You may consider learning a new language, volunteering in a field that is meaningful to you, sitting in on webinars with topics and facilitators that excite you. Take time to imagine the emerging possibilities before you. Perhaps these experiences will inform what you explore through your personal statement.
While there are many avenues to meaningful learning, HarvardX provides over 60 courses to explore your new and continued interests. The site offers classes ranging from drug regulation for students with a passion for healthcare law to a class with an introductory lens on computer science for the legal mind. Dean Jobson recommends this course for those who are keen to sharpen their persuasive writing skills.

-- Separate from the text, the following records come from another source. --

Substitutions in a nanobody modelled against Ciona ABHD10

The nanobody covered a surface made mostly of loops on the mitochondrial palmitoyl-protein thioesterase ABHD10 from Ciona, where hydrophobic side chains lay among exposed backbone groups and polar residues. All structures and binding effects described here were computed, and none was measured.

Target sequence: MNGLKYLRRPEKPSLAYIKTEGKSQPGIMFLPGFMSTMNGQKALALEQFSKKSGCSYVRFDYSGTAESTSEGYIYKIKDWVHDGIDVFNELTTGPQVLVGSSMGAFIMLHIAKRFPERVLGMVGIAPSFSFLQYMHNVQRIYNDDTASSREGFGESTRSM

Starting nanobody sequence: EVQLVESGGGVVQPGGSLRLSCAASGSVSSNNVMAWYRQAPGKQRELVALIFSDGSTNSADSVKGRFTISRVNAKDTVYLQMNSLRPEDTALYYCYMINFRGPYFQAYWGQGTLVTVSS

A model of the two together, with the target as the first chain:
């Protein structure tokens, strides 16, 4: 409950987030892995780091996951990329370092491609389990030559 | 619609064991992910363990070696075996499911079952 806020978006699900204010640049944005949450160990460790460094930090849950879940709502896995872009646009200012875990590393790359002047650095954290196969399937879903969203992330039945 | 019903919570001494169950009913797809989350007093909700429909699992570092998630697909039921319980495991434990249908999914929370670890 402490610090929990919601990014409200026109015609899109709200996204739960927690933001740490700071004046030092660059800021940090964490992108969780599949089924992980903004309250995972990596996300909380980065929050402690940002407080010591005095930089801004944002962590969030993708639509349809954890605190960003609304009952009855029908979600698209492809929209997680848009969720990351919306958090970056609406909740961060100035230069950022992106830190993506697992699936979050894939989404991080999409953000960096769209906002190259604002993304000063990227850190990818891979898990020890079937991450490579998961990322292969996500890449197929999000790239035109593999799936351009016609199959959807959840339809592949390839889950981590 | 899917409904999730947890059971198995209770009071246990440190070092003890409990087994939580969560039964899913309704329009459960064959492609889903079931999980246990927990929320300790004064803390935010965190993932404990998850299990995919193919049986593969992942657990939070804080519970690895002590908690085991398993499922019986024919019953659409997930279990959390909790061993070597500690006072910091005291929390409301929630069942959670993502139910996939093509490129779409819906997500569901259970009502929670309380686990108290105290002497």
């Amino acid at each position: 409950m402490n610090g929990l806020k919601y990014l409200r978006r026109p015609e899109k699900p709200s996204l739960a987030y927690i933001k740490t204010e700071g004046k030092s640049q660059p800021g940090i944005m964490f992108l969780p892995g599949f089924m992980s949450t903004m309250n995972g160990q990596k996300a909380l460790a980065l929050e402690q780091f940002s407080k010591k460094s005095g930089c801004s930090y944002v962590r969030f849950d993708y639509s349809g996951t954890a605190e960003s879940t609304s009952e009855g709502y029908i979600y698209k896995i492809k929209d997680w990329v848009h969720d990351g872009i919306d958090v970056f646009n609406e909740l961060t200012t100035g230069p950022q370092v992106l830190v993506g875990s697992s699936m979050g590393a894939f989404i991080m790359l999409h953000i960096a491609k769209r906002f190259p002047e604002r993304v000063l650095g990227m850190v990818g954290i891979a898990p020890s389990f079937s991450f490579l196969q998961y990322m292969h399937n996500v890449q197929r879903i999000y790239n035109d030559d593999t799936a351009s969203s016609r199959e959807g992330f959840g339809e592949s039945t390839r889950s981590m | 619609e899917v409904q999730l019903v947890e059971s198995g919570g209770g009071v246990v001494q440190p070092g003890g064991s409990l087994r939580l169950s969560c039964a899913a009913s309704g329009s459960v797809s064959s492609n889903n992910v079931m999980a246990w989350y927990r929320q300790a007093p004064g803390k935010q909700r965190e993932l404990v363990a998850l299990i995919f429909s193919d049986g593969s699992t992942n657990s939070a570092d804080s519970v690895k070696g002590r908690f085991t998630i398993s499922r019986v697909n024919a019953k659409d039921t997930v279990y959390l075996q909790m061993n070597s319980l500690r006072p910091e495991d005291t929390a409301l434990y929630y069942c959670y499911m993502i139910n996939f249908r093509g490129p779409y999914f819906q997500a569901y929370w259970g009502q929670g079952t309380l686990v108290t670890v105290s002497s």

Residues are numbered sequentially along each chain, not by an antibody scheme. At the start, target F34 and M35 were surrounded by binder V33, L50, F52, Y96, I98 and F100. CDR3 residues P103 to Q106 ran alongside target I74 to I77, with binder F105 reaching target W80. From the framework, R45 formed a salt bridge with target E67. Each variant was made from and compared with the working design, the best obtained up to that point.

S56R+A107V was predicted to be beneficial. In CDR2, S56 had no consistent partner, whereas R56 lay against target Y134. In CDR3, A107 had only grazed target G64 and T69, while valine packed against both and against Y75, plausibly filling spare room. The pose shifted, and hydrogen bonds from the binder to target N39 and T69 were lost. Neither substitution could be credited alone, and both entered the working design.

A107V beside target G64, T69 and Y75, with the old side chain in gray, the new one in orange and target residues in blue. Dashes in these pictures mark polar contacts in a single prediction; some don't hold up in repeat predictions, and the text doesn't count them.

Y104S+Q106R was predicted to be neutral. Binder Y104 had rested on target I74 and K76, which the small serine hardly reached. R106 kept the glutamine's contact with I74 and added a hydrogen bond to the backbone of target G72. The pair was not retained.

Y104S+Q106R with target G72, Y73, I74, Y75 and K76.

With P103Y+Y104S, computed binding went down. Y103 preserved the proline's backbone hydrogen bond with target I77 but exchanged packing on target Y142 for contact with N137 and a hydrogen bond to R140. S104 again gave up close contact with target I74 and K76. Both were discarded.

Podcasts are another one of our favorite paths for broadening intellectual horizons. In his free time, Nefyn will take a (socially distant) stroll through the Cambridge streets in the company of a new episode. If you’re looking for some new informative audio, the Harvard Negotiation and Mediation Clinical Program’s Thanks for Listening podcast or the Harvard Association for Law and Business Leadership podcast (episode six is one of our personal favorites) are great places to start. Here is another for added fun.
Not all lessons that call to you will be academic. Staff Assistant Cindy is exercising her green thumb by using this time to introduce new plants while landscaping her two-acre yard. Office Assistant Ralph is shifting his lens (that artfully shot our staff portraits) to sharpen his product photography. Our resident baker and Admissions Officer Alessandra is honing her culinary skills on classic favorites. If your favorite hobby is the kind that you can eat, try mastering the art of the cinnamon roll.
Self-isolation does not mean you have to be alone. Connecting virtually with mentors, advisors, professors, supervisors, friends, family, or neighbors during this time is not only a valuable practice, it may illuminate the pathways that you can use to support your community and vice-versa.
Before quarantine, it may not have dawned on many of us how much support resides in each day’s small and large interactions. Talking with a long-time mentor may remind you what motivates your application to law school. Checking in with your neighbor could reinvigorate your understanding of this time through another perspective. Spending time with colleagues and friends on Zoom might just give you the empathy and shared experience to tackle the rest of the week, whatever that looks like for you.
On our team, Admissions Assistant Patty has been joining loved ones across the country for games over Zoom. Our whole staff recently bonded with a game of virtual trivia on Jackbox.tv. Assistant Director Lucas is also fond of this app for online board games with friends. If you are looking for an alternative to games, try your collective hands at virtual crossword puzzles or start a community book club. If you’re looking for a way to include the family, Associate Director Odeviz is in the midst of reading about a dragon adventure with his little one, Felix.
We hope that our thoughts on this moment are helpful. We are here to support you as you begin to explore your possibilities this summer and beyond. We have so much faith in you.